• _WHAT NEEDS TO BE DONE_
The lines from the start of the data through the line containing "16, 4: 039973409300900070995924060029084979552009" are to be reproduced exactly, both ends included.

··········

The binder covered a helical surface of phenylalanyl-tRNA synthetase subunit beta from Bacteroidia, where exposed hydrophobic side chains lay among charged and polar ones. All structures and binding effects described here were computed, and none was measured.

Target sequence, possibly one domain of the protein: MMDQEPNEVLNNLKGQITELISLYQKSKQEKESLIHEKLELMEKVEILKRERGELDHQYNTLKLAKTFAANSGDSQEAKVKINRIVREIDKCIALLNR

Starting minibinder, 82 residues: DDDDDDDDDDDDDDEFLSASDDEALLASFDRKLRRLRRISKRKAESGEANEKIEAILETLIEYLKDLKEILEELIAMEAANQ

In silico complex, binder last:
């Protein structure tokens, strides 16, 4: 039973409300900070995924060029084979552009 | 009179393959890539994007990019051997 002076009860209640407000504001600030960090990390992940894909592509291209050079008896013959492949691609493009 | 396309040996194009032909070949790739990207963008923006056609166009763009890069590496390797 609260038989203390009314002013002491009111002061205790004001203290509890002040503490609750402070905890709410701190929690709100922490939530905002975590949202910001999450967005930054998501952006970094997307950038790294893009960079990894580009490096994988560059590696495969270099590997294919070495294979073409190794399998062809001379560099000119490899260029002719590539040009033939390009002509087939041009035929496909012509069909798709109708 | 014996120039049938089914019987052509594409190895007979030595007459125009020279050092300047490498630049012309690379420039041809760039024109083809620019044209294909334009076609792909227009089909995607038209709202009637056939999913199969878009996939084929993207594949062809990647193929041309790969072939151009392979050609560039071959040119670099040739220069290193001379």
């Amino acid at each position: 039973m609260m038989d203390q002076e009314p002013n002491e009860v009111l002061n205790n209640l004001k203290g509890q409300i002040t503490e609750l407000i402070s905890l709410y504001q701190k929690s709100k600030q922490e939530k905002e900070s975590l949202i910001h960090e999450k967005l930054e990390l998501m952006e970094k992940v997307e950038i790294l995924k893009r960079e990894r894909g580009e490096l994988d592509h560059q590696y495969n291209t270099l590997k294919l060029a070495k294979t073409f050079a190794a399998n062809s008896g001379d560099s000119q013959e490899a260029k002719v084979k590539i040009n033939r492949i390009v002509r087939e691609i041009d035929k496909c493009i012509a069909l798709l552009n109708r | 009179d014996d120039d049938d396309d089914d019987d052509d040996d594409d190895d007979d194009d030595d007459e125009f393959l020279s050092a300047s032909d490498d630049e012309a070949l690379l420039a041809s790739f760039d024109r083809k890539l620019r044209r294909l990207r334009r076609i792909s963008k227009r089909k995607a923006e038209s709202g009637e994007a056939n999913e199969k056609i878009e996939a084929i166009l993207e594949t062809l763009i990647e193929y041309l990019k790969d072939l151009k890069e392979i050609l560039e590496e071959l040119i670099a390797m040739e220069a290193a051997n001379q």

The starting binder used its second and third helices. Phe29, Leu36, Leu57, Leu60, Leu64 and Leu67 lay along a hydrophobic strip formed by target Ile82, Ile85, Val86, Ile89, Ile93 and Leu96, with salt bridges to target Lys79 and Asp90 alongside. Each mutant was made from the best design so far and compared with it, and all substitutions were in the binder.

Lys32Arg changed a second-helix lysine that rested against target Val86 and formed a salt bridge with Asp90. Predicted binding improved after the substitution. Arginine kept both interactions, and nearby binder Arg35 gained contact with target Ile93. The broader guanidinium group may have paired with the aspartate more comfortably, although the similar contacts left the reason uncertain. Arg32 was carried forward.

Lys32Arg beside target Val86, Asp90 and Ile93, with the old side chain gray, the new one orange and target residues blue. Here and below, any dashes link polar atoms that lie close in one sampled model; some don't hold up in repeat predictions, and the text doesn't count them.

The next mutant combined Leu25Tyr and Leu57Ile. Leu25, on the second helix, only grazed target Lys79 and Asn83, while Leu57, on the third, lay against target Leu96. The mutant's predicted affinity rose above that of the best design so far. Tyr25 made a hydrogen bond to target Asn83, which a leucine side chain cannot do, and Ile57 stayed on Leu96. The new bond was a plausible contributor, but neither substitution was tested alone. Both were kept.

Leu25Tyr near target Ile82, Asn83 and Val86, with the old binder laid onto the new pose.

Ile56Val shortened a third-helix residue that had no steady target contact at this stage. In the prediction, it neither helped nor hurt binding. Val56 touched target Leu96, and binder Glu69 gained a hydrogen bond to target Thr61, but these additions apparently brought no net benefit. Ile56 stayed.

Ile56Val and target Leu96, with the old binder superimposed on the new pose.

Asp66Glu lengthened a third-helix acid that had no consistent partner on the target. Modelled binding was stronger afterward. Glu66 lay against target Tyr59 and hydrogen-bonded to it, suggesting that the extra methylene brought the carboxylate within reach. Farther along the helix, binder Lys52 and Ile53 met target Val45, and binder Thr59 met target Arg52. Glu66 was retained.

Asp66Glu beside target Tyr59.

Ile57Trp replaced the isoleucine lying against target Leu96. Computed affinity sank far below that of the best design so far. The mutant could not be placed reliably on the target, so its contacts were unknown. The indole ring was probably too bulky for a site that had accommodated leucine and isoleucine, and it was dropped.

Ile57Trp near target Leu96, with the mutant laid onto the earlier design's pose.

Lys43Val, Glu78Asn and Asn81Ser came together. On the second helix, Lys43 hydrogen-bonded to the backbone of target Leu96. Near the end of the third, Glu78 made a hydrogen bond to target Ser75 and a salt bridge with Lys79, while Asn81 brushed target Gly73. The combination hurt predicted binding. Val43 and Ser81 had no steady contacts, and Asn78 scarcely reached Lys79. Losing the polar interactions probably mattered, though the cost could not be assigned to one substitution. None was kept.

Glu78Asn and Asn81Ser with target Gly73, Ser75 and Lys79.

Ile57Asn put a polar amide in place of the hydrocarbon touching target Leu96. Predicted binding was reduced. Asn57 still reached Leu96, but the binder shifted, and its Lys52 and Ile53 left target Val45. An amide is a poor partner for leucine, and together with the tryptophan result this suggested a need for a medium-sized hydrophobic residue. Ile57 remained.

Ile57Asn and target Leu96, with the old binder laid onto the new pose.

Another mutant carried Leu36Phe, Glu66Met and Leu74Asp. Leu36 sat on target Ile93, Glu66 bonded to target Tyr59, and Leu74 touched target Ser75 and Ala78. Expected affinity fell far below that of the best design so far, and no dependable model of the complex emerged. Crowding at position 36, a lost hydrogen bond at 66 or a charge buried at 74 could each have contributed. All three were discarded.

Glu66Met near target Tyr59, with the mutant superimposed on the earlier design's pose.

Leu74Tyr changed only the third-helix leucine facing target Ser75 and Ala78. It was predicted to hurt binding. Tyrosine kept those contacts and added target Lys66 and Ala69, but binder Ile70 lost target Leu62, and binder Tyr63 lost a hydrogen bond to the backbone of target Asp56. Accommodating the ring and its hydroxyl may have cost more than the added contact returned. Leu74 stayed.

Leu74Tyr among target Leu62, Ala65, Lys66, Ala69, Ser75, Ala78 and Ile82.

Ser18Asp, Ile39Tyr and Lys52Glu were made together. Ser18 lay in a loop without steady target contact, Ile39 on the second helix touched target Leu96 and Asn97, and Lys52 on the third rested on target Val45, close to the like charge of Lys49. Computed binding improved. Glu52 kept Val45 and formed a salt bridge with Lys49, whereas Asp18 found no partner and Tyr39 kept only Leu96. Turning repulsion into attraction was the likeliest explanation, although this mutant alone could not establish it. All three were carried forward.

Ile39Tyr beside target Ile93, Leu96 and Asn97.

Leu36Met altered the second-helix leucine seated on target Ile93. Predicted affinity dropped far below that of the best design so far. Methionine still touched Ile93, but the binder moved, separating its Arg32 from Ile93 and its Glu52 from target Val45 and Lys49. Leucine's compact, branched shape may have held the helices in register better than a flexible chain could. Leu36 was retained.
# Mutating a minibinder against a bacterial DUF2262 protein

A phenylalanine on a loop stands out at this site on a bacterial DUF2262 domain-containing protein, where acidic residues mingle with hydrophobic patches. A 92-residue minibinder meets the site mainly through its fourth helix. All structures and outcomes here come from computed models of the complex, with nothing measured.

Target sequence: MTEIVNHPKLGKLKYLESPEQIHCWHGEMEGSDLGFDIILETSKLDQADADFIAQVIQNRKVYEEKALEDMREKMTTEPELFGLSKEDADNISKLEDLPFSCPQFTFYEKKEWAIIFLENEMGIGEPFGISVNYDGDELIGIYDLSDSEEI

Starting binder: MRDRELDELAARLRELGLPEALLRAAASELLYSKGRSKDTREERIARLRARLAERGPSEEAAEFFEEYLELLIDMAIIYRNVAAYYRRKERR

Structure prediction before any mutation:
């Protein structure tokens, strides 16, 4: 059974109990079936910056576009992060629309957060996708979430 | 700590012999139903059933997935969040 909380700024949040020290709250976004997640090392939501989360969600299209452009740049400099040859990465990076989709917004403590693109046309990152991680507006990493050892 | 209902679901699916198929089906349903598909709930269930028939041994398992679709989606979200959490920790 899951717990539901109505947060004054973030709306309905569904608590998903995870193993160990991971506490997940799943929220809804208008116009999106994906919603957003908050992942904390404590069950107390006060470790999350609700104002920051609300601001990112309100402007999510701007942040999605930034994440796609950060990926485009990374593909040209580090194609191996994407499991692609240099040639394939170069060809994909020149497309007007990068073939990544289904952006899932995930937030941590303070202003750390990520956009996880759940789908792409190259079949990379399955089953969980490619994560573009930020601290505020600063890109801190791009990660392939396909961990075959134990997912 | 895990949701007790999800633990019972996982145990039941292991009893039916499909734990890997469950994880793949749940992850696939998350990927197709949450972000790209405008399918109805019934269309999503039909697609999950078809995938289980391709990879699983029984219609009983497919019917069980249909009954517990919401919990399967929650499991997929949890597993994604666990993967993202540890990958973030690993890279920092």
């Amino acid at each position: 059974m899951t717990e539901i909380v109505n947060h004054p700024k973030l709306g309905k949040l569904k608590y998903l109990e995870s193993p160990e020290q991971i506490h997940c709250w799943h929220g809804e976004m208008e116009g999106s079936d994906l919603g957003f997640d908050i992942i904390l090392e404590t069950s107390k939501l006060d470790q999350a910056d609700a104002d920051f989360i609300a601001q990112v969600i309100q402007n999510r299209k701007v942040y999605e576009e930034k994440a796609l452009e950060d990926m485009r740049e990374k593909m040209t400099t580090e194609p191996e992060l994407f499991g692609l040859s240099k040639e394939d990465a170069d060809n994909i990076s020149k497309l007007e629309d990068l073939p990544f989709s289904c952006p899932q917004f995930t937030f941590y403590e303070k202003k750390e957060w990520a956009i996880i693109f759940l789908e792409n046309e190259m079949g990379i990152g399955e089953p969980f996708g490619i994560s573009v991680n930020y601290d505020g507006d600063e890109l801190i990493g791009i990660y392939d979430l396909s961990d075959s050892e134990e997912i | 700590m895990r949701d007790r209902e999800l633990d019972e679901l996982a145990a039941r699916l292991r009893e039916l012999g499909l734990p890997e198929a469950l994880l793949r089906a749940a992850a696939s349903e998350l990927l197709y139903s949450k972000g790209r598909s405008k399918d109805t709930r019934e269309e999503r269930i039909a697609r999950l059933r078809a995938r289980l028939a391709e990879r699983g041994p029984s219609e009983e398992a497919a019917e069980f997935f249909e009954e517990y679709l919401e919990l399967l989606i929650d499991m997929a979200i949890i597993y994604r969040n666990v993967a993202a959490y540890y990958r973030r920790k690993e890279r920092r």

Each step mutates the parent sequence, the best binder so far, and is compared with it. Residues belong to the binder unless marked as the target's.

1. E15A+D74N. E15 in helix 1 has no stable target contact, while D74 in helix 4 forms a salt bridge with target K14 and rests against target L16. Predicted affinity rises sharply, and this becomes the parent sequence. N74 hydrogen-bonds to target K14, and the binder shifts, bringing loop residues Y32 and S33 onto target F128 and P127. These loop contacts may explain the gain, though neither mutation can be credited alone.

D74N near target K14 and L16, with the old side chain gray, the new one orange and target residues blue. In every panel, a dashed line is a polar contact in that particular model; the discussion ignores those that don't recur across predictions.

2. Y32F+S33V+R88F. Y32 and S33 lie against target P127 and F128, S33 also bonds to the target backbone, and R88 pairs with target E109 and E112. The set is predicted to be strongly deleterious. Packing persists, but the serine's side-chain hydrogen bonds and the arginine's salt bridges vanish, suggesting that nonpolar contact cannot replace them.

··········

• _OUTPUT BELOW_
The binder covered a helical surface of phenylalanyl-tRNA synthetase subunit beta from Bacteroidia, where exposed hydrophobic side chains lay among charged and polar ones. All structures and binding effects described here were computed, and none was measured.

Target sequence, possibly one domain of the protein: MMDQEPNEVLNNLKGQITELISLYQKSKQEKESLIHEKLELMEKVEILKRERGELDHQYNTLKLAKTFAANSGDSQEAKVKINRIVREIDKCIALLNR

Starting minibinder, 82 residues: DDDDDDDDDDDDDDEFLSASDDEALLASFDRKLRRLRRISKRKAESGEANEKIEAILETLIEYLKDLKEILEELIAMEAANQ

In silico complex, binder last:
């Protein structure tokens, strides 16, 4: 039973409300900070995924060029084979552009 | 009179393959890539994007990019051997 002076009860209640407000504001600030960090990390992940894909592509291209050079008896013959492949691609493009 | 396309040996194009032909070949790739990207963008923006056609166009763009890069590496390797 609260038989203390009314002013002491009111002061205790004001203290509890002040503490609750402070905890709410701190929690709100922490939530905002975590949202910001999450967005930054998501952006970094997307950038790294893009960079990894580009490096994988560059590696495969270099590997294919070495294979073409190794399998062809001379560099000119490899260029002719590539040009033939390009002509087939041009035929496909012509069909798709109708 | 014996120039049938089914019987052509594409190895007979030595007459125009020279050092300047490498630049012309690379420039041809760039024109083809620019044209294909334009076609792909227009089909995607038209709202009637056939999913199969878009996939084929993207594949062809990647193929041309790969072939151009392979050609560039071959040119670099040739220069290193001379």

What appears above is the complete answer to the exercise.